Treat UWorld as non-negotiable core training, not a luxury add-on. Start chunking it in during organ systems. Live in the explanations. Don’t fear low percentages at the beginning; fear shallow review.
Let Anki be your memory maintenance, not your personality. If your card count starts to choke out your life, your sleep, and your ability to engage with real people, you have crossed the line where it helps.
The phrase I’ve heard from good faculty more than once is: “I want them to use tools. I don’t want the tools to use them.”

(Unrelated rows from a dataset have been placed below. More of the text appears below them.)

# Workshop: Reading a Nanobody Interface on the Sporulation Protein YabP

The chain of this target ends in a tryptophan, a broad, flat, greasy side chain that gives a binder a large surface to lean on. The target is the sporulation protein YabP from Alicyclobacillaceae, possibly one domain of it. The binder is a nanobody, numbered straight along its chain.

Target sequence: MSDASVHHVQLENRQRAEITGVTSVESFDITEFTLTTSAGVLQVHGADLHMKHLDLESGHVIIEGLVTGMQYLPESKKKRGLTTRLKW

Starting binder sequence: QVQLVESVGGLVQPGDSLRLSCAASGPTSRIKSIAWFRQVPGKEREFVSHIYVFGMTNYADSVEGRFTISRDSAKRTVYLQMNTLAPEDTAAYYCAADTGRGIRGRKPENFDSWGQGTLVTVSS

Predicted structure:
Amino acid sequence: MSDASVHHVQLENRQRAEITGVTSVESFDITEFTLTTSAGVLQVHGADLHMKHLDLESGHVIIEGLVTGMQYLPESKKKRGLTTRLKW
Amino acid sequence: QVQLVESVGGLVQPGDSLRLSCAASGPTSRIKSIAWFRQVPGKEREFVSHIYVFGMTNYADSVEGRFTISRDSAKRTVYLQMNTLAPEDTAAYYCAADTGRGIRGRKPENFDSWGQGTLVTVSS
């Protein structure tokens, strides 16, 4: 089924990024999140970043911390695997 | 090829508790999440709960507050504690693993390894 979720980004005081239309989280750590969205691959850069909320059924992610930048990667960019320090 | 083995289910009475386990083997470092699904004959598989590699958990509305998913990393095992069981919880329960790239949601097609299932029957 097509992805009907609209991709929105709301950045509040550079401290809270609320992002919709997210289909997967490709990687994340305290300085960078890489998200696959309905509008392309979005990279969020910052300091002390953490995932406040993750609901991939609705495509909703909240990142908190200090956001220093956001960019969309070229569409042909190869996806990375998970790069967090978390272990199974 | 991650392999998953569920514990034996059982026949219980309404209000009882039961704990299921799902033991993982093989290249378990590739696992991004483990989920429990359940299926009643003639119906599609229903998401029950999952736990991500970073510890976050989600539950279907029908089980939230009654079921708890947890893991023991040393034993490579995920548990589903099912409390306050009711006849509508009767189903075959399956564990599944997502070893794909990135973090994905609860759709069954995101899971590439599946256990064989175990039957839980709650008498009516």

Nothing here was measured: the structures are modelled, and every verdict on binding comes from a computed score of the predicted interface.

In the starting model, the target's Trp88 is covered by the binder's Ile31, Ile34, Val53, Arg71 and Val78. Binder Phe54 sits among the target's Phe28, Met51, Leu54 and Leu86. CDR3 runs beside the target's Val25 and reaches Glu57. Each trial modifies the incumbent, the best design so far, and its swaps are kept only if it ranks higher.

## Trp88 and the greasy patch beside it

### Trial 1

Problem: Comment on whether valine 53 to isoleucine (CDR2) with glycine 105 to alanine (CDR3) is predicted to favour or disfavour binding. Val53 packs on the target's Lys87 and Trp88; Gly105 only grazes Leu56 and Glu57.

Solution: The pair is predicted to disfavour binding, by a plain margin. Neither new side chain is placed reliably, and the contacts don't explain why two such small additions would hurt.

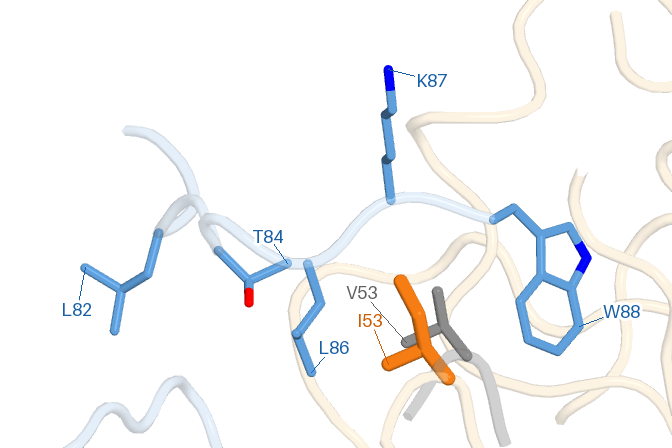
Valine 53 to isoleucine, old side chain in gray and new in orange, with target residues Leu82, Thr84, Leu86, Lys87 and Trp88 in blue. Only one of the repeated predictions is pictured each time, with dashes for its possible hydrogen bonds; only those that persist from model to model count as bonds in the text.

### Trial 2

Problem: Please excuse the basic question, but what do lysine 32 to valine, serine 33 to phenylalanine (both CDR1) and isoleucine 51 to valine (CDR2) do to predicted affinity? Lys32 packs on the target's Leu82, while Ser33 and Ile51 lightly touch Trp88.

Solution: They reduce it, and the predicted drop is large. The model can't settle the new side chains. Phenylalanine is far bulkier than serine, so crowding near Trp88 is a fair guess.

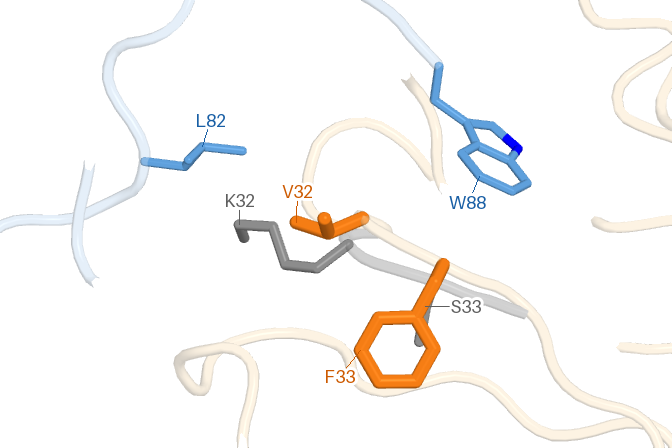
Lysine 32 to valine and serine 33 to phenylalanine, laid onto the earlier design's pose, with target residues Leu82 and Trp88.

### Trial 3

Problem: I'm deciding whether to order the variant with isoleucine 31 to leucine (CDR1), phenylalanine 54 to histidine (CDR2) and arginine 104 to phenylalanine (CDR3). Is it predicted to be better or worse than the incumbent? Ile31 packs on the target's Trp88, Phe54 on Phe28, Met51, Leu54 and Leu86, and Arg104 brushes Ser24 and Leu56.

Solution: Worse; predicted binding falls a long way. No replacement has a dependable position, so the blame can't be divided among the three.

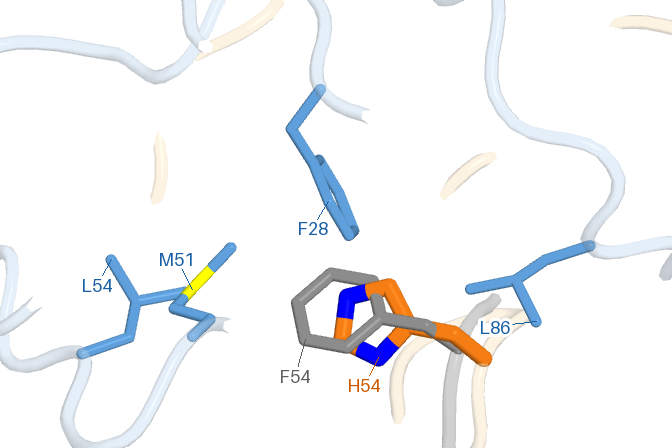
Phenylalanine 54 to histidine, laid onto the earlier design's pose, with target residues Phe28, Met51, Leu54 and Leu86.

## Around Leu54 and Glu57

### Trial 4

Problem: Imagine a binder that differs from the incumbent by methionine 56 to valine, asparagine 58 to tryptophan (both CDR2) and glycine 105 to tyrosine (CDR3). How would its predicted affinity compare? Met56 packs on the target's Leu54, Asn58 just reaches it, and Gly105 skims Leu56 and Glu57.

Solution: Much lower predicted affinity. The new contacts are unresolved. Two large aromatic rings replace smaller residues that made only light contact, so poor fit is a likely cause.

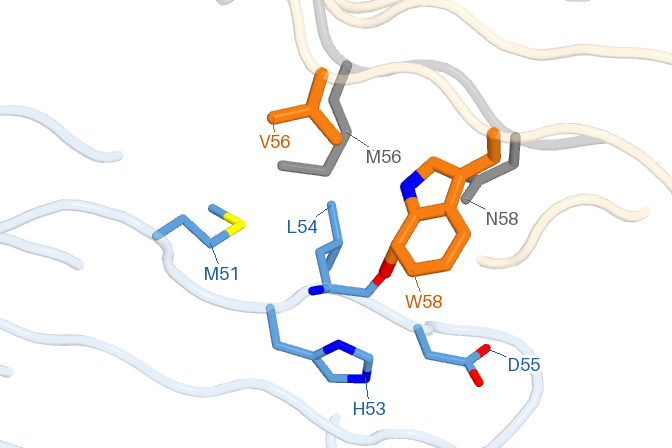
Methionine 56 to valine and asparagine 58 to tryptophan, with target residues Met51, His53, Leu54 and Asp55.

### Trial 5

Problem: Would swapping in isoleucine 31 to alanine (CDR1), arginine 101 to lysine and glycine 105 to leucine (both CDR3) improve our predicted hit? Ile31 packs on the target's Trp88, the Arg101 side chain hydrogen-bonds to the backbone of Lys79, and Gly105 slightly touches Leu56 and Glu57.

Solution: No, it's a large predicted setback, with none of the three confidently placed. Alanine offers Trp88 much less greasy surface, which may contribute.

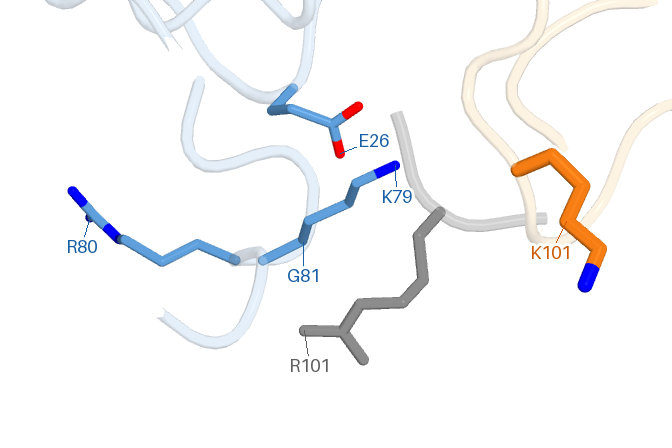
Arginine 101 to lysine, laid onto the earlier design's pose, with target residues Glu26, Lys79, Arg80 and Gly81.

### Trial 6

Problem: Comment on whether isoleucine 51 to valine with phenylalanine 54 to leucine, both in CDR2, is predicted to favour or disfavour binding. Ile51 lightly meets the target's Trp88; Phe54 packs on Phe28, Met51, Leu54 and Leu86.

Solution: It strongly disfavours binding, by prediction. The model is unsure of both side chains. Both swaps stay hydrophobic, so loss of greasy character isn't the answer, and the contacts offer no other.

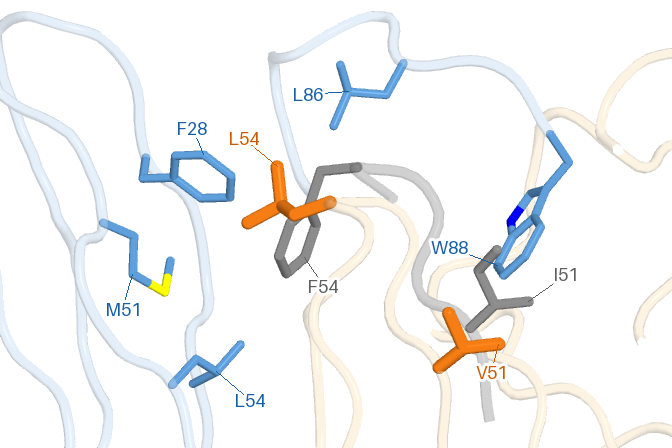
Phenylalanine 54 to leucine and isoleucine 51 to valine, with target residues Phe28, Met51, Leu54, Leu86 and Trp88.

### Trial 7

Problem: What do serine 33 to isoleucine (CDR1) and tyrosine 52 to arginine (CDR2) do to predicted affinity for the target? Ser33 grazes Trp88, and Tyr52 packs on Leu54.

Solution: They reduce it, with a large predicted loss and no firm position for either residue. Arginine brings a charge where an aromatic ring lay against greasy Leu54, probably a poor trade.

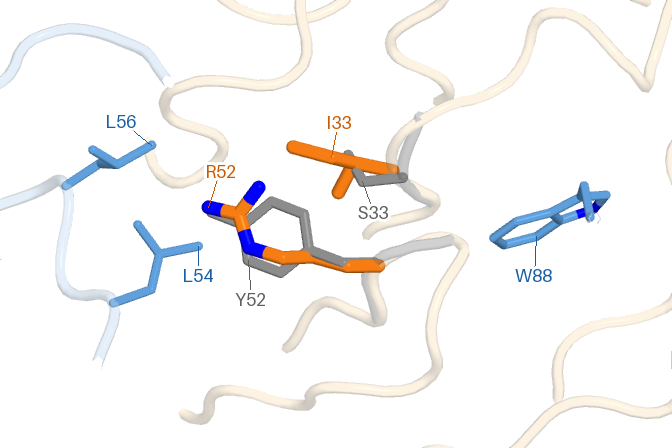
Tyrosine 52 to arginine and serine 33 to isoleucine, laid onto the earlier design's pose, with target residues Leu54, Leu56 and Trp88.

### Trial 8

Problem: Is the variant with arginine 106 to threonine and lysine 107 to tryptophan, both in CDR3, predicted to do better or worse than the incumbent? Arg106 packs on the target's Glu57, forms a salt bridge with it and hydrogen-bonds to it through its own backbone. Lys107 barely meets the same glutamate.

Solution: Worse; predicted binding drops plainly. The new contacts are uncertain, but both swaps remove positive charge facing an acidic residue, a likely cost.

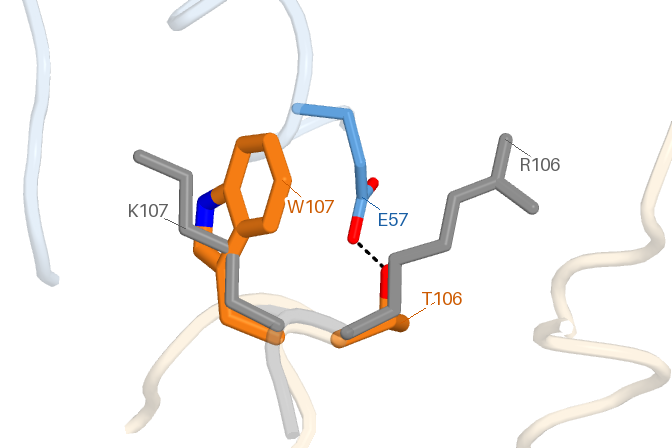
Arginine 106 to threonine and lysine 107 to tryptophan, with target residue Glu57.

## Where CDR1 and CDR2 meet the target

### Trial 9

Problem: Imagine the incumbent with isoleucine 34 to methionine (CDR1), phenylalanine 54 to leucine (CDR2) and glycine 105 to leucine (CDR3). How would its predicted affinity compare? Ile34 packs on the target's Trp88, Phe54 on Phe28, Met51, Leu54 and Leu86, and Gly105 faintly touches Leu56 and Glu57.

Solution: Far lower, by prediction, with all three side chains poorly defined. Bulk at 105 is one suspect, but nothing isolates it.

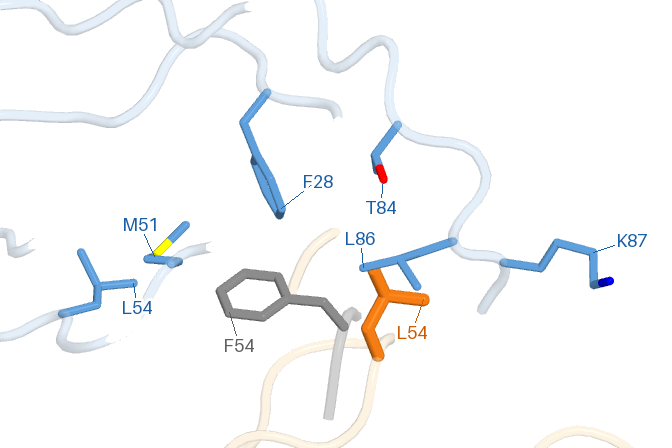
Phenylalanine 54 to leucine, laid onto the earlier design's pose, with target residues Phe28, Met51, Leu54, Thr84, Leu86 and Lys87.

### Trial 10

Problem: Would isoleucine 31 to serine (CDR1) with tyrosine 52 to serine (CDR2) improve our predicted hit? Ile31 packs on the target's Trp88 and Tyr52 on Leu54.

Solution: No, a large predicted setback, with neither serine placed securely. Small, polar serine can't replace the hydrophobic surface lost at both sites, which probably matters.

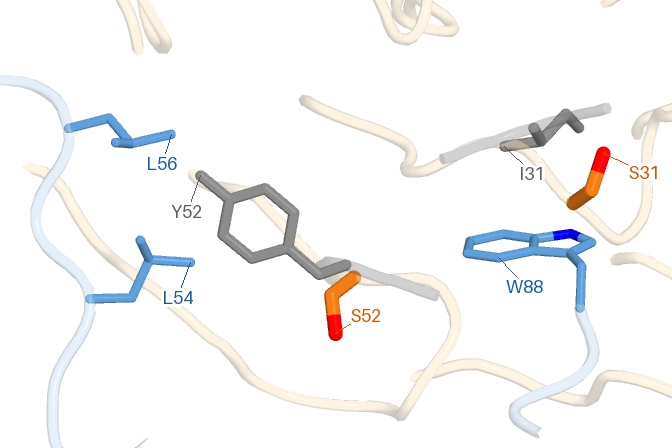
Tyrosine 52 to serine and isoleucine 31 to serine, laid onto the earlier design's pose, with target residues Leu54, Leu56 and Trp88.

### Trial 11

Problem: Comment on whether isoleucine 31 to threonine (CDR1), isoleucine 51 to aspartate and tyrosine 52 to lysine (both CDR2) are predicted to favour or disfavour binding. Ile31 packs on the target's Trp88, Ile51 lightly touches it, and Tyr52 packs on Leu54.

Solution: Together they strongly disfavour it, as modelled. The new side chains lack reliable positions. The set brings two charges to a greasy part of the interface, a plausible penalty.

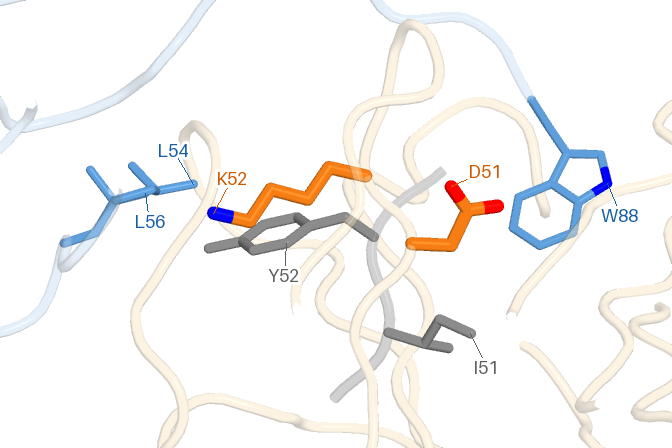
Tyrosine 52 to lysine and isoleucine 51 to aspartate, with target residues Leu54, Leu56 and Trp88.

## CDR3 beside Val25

Years from now, you won’t brag about how many cards you reviewed or how many passes of First Aid you completed. You’ll remember the patients whose care you actually improved because you understood what was happening. These resources are bridges to that point—not destinations.
FAQ
1. Do faculty actually care which specific resources I use, or just my performance?
Publicly, they’ll say they care only about your performance. Privately, many do care how you got there, because your study habits predict how you’ll behave as a resident. Someone who achieves a good Step score by thoughtful questions, spaced repetition, and integrated studying feels safer to them than someone who brute-forced 16 hours a day of memorization. That said, they’re not tracking whether you use Boards & Beyond vs Sketchy—they’re noticing whether you use some combination of structured content, questions, and recall.
2. Is it a problem to start First Aid or UWorld in M1?
It’s not inherently a problem, but this is where faculty shake their heads a lot. First Aid in early M1 is usually noise—you do not have the framework to make those bullet points meaningful. UWorld in very early M1 will crush your confidence unless you treat it as exposure, not as a score. Most insiders would tell you: build foundations with your courses first, then layer in FA and questions by system once you have some grounding.
3. What do attendings think if I’m doing Anki on my phone during downtime on rotations?
They notice. Constantly being on your phone looks bad unless the culture on that team is explicitly lax and you’ve built trust already. If you’re always “just clearing cards” while others are reviewing labs, imaging, or reading about their patients, residents will absolutely talk about it when you’re not there. The safe rule: patient chart > primary literature/UpToDate > teaching > then Anki. Never reverse that order.
4. How do I know if I’m over-relying on one of these tools?
Look at your weaknesses. If you know tons of facts but bomb multi-step questions, you’re leaning too hard on Anki/First Aid and skimping on UWorld-style reasoning. If you crush UWorld but forget basic mechanisms a week later, your recall system is weak. If you’ve read First Aid three times but can’t connect organ systems, you’re using it like a script, not a map. When faculty see that mismatch—strong in one dimension, glaringly weak in another—they instantly suspect a lopsided resource strategy.